Susskind Lecture 1 - Classical Mechanics
Lecture 1 starts from the idea that classical mechanics is about states and rules for how states change. The key move is to stop thinking only in terms of “where is the particle?” and start thinking in terms of the full information needed to predict its future.
State and phase space
A phase space is the space of all possible states of a system. For one particle moving in one dimension, a state needs position and momentum:
state = (x, p)For three-dimensional motion, it needs three position components and three momentum components:
state = (x, y, z, p_x, p_y, p_z)The point is visceral: position alone is not enough. A ball at height 1 m could be moving up, moving down, or momentarily stopped.

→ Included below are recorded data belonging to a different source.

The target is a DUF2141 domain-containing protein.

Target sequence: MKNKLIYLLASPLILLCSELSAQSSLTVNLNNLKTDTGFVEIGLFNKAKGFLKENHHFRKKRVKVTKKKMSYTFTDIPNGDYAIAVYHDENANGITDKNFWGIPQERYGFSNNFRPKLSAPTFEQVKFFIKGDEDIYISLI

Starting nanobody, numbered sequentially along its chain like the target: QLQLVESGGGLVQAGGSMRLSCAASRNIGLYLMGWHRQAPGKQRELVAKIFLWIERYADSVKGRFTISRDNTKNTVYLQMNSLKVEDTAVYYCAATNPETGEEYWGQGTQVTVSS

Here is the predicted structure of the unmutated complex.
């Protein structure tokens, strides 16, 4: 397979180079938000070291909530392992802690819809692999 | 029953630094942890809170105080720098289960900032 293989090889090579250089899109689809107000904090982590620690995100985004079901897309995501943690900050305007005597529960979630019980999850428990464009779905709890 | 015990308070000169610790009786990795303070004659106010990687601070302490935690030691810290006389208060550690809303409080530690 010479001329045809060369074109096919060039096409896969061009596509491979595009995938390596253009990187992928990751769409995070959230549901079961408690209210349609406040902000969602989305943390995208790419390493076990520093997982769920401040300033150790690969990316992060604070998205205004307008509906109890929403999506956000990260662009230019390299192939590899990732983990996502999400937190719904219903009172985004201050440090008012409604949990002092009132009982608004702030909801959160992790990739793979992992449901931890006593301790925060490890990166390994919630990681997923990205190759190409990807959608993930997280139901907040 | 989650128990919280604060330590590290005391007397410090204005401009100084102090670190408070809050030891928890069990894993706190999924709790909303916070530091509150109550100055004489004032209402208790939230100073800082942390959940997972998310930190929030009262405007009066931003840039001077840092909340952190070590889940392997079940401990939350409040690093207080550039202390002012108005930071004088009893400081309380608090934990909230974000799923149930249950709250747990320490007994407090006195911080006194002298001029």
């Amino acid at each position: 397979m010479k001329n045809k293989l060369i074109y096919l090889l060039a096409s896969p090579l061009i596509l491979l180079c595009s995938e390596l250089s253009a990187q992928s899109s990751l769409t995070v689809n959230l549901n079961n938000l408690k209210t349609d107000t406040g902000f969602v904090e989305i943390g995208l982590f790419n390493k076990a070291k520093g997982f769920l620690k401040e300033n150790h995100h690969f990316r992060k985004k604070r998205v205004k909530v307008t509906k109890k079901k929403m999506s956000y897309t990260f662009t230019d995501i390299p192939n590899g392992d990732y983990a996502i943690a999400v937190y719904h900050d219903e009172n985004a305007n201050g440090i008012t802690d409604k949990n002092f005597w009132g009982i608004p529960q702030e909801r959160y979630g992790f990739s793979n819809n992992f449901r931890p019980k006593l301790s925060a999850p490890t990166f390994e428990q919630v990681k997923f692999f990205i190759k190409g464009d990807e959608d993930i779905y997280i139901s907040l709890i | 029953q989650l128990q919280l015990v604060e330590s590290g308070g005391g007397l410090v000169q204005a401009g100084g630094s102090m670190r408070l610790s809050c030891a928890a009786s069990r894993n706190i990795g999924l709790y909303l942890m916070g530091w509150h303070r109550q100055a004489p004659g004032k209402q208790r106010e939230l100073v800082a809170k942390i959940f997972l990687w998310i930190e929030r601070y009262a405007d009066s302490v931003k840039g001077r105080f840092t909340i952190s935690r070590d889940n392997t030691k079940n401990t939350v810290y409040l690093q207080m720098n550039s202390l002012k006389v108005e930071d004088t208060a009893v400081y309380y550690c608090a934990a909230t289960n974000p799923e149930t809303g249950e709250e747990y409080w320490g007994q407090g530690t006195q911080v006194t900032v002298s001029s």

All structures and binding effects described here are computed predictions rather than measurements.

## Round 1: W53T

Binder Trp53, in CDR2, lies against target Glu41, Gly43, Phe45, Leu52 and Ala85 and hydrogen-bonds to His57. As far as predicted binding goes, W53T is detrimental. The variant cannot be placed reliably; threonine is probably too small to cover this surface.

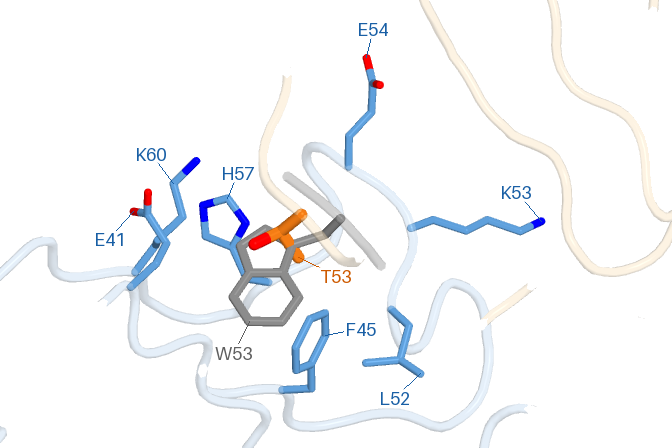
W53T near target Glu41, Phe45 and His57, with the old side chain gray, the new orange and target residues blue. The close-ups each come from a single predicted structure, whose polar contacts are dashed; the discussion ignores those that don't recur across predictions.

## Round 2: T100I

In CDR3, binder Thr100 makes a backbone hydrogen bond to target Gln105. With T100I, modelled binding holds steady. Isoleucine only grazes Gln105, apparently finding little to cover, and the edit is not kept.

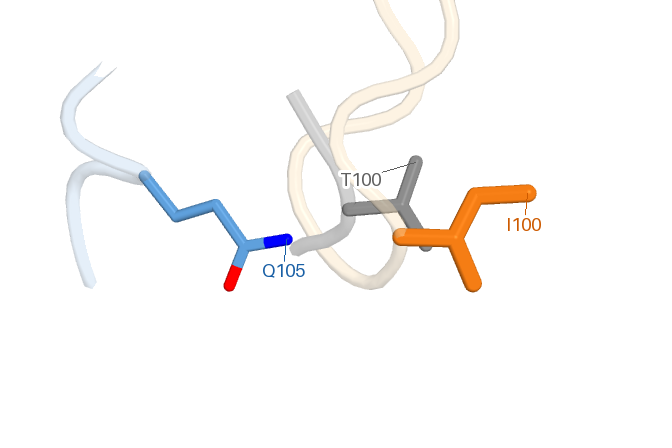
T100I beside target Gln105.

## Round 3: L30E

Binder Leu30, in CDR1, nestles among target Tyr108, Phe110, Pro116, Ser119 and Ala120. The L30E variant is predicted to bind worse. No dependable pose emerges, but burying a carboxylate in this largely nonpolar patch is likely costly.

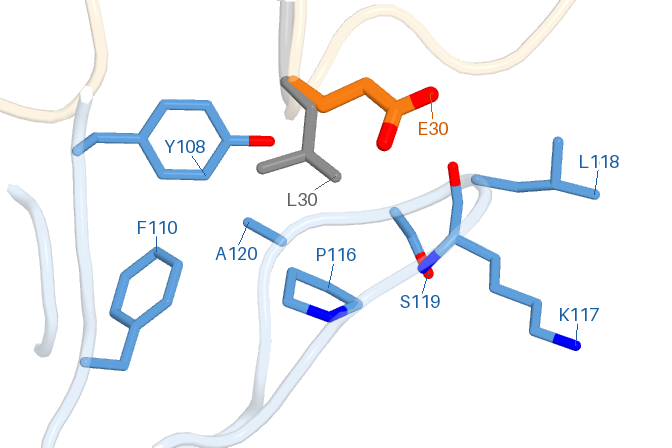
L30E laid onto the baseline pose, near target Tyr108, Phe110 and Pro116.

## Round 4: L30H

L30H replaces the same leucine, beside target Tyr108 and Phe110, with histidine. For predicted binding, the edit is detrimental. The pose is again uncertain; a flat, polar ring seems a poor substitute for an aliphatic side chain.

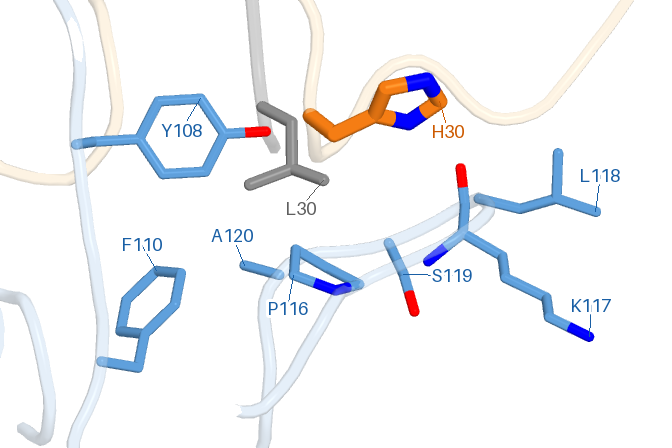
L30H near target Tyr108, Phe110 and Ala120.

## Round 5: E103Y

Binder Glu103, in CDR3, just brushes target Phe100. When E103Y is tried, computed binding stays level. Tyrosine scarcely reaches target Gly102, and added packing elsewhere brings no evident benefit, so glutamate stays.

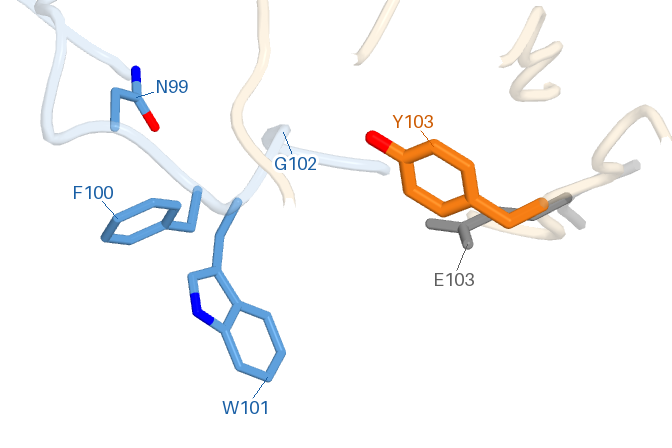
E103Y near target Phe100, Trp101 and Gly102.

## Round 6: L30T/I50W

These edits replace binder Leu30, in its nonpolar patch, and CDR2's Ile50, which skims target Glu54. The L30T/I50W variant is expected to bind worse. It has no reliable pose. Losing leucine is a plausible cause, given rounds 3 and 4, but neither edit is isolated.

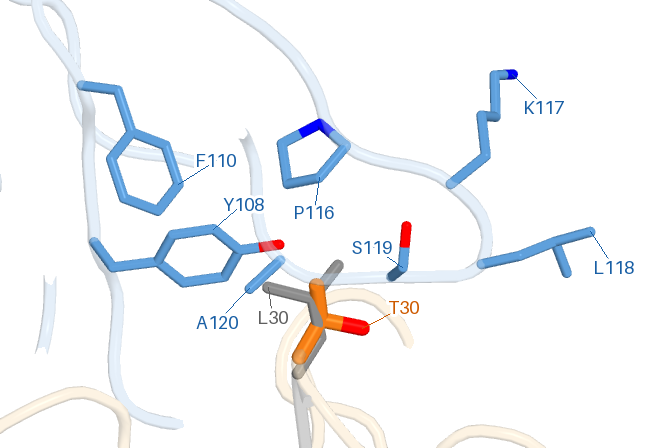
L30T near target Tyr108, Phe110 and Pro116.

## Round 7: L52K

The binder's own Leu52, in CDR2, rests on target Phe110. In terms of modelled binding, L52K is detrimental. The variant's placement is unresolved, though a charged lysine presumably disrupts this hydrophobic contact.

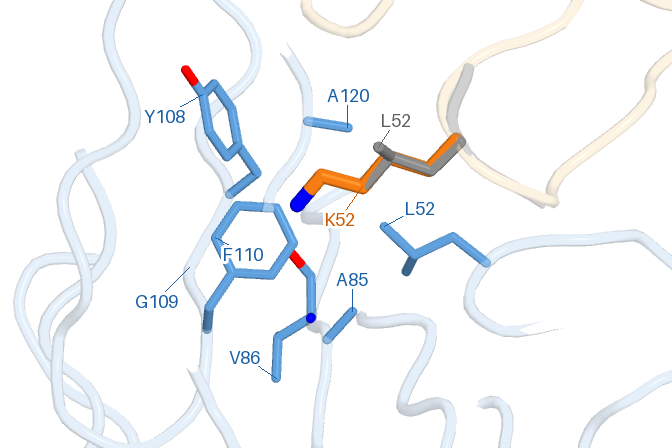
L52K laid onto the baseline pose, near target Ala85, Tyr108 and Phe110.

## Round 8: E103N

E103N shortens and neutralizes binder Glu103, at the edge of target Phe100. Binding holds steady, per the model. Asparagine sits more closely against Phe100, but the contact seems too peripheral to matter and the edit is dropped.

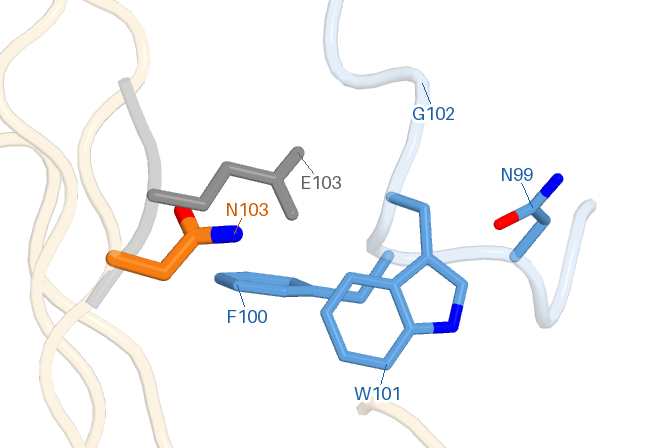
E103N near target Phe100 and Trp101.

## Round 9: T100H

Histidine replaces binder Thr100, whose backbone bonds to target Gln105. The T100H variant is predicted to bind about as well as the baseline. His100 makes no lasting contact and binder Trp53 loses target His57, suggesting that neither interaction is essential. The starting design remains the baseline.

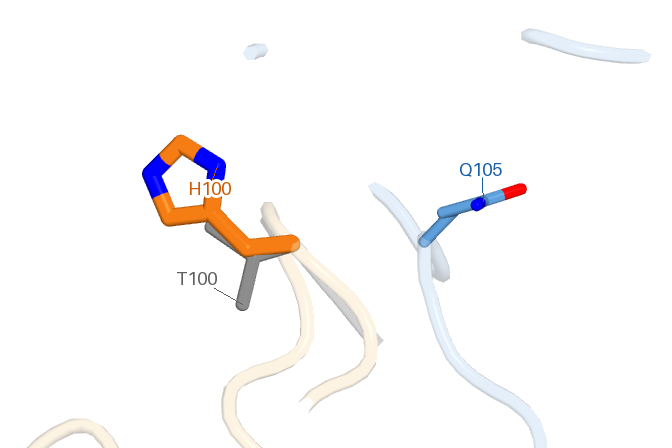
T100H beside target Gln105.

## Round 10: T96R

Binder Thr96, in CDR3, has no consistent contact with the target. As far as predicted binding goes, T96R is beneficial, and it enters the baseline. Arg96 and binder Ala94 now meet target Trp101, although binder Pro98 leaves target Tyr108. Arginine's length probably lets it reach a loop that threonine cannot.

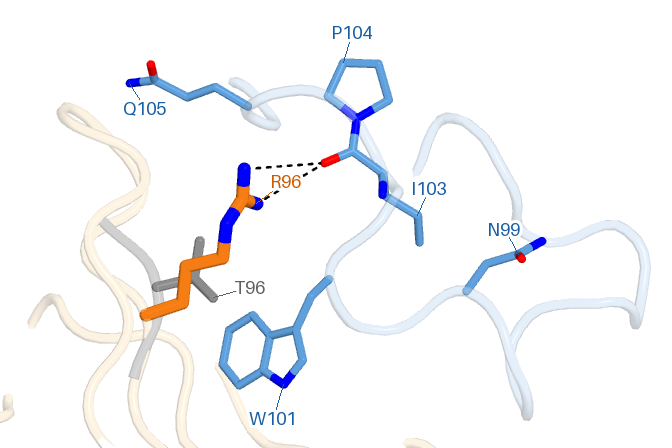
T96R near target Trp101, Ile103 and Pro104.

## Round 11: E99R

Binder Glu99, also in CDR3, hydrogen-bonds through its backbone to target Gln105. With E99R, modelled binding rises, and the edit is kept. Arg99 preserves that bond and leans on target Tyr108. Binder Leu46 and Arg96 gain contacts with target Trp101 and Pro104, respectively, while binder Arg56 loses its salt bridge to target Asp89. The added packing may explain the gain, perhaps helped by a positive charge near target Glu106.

Momentum tells you which future you are on.
Determinism
A deterministic law gives exactly one next state for each current state. In a finite-state toy model with discrete time, every state must have one outgoing arrow. If two different previous states collapse into the same future state, then looking backwards becomes ambiguous.
Susskind uses this to motivate information conservation: in classical reversible mechanics, time evolution should not squash many distinct states into one indistinguishable state. The system can scramble information, but it should not erase it.
Link to later mechanics
This is the seed of Hamiltonian mechanics: instead of only tracking trajectories in ordinary space, track motion through phase space. Forces and energies become rules for flow through that space.